----- Data shown
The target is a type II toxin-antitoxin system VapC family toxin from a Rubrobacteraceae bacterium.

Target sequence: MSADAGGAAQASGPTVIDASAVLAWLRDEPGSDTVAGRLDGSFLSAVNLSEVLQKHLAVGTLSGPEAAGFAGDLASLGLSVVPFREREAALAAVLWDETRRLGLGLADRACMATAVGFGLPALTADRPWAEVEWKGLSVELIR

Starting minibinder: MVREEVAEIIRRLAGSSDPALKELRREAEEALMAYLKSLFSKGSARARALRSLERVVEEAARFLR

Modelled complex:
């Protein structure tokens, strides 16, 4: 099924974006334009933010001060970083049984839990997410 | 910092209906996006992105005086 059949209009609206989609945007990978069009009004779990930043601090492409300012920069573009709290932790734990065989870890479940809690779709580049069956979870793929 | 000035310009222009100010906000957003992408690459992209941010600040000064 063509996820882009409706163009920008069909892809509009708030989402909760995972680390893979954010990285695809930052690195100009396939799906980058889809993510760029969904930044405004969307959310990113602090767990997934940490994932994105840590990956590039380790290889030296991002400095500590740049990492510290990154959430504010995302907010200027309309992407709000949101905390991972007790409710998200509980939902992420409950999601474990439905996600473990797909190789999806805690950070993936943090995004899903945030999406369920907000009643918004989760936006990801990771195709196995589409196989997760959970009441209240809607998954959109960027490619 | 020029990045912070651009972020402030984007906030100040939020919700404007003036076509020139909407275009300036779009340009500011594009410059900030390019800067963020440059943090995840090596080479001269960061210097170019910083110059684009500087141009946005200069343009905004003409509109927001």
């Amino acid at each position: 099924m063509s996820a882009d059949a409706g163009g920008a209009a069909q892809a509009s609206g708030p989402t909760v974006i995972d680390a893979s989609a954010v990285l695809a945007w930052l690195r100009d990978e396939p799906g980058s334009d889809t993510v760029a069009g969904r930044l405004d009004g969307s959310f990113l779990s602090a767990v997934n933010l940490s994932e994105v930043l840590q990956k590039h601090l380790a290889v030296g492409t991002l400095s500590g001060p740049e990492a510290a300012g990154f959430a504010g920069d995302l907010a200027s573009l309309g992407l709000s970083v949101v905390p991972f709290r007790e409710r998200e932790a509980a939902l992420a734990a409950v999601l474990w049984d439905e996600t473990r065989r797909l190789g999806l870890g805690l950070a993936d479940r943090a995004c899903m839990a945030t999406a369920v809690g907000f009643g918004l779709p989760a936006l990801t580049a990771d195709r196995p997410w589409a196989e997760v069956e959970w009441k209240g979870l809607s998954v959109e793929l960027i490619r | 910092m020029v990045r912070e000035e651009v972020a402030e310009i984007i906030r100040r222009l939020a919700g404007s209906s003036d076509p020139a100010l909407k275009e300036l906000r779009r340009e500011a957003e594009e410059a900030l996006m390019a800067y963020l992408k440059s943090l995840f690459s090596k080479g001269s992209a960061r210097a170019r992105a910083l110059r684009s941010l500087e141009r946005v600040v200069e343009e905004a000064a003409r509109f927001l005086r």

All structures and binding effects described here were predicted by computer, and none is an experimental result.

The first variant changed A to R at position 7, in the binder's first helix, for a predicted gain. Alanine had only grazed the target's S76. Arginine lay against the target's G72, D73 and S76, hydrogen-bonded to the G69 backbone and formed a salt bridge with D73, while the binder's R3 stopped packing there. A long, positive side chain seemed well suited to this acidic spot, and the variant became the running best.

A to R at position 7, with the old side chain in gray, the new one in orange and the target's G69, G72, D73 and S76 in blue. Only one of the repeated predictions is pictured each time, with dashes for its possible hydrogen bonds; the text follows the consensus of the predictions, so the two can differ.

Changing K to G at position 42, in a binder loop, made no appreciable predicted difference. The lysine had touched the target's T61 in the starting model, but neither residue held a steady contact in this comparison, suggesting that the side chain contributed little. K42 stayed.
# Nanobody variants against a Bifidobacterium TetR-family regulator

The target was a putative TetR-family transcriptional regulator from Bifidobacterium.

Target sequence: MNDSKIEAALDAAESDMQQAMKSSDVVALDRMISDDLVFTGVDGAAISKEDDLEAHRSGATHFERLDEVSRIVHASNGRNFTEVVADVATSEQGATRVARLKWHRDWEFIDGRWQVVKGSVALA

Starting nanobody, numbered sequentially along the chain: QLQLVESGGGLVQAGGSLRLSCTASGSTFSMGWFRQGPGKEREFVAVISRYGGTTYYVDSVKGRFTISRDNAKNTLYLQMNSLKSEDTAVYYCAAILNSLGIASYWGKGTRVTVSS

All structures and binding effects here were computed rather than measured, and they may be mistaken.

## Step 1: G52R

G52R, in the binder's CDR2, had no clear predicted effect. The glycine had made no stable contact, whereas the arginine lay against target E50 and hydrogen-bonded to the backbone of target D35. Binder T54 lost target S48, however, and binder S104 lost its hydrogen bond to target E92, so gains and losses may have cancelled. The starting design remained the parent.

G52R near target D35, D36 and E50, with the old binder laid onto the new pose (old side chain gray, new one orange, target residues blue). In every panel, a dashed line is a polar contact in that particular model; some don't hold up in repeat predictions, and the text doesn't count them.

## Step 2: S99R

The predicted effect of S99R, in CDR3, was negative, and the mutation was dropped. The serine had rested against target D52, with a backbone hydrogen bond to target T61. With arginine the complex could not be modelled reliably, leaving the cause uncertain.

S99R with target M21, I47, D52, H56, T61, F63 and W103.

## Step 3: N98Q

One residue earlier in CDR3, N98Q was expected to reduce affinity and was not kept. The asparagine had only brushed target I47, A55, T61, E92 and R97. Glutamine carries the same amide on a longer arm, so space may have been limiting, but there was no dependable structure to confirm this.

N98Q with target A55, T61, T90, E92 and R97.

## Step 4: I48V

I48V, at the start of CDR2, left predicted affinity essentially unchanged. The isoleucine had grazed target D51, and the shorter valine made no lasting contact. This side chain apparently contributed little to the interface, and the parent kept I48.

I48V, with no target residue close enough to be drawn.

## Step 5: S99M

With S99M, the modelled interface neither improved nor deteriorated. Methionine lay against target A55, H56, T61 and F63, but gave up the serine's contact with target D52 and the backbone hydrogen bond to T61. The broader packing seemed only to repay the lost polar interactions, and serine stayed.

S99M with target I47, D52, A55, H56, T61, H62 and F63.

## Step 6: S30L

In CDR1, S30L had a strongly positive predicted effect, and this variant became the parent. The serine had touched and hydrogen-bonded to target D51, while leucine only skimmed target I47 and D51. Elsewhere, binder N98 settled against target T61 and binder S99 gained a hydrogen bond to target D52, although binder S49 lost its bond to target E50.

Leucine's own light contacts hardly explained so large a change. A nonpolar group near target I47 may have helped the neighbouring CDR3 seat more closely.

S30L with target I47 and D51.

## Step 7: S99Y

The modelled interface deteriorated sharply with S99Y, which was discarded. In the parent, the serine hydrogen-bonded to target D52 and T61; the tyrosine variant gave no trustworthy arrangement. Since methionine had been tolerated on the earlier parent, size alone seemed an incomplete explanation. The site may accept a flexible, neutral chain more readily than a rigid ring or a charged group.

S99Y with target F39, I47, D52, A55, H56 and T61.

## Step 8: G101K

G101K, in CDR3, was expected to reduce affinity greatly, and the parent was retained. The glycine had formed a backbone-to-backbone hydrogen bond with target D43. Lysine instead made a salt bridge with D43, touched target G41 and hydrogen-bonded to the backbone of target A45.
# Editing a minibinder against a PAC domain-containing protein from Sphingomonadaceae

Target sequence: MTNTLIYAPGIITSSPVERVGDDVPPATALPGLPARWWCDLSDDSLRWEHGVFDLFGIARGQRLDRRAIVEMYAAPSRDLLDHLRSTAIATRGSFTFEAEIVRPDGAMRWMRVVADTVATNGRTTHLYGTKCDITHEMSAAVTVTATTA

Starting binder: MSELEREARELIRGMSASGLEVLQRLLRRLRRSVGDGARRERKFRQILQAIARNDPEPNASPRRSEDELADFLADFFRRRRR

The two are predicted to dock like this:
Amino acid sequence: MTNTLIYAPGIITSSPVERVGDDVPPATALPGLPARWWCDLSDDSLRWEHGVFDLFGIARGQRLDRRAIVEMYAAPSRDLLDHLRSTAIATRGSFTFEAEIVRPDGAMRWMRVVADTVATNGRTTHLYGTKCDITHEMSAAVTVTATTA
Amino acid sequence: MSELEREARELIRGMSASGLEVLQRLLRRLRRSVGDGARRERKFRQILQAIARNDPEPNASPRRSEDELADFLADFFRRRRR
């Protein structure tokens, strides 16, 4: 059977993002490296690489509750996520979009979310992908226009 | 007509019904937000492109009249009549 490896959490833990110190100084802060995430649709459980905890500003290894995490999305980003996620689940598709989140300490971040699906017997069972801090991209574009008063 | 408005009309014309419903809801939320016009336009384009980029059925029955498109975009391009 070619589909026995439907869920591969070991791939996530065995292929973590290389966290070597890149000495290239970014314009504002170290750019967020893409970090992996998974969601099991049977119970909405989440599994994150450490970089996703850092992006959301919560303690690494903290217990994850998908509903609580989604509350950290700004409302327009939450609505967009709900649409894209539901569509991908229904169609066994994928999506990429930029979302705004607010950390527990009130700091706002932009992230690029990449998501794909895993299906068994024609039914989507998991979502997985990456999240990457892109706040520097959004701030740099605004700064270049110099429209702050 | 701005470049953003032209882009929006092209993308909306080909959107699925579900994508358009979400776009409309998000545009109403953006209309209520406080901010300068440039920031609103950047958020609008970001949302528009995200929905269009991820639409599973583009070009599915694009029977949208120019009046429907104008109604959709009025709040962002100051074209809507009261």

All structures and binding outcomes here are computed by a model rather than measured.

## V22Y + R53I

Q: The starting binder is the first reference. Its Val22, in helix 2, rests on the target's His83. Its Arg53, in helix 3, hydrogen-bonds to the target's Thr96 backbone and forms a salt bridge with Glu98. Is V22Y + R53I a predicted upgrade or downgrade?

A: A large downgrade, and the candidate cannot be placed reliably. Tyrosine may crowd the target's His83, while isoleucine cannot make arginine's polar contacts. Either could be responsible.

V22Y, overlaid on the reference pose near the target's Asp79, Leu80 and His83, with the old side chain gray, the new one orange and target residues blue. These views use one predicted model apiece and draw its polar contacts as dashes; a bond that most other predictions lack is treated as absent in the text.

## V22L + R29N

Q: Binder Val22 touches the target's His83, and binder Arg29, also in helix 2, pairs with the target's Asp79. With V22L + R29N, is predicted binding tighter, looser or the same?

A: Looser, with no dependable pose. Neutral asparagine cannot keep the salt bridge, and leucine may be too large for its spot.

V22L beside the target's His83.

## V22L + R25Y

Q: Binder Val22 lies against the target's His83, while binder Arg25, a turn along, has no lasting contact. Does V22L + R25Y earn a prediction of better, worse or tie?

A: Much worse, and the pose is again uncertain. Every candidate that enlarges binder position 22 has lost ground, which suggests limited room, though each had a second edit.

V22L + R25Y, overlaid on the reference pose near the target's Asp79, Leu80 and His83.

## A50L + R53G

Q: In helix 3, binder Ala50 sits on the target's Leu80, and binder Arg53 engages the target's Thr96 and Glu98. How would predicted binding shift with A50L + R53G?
----------
**Your assignment**
Go through the records and copy each line with "TetR" in it.

**Result for this exercise**
# Nanobody variants against a Bifidobacterium TetR-family regulator
The target was a putative TetR-family transcriptional regulator from Bifidobacterium.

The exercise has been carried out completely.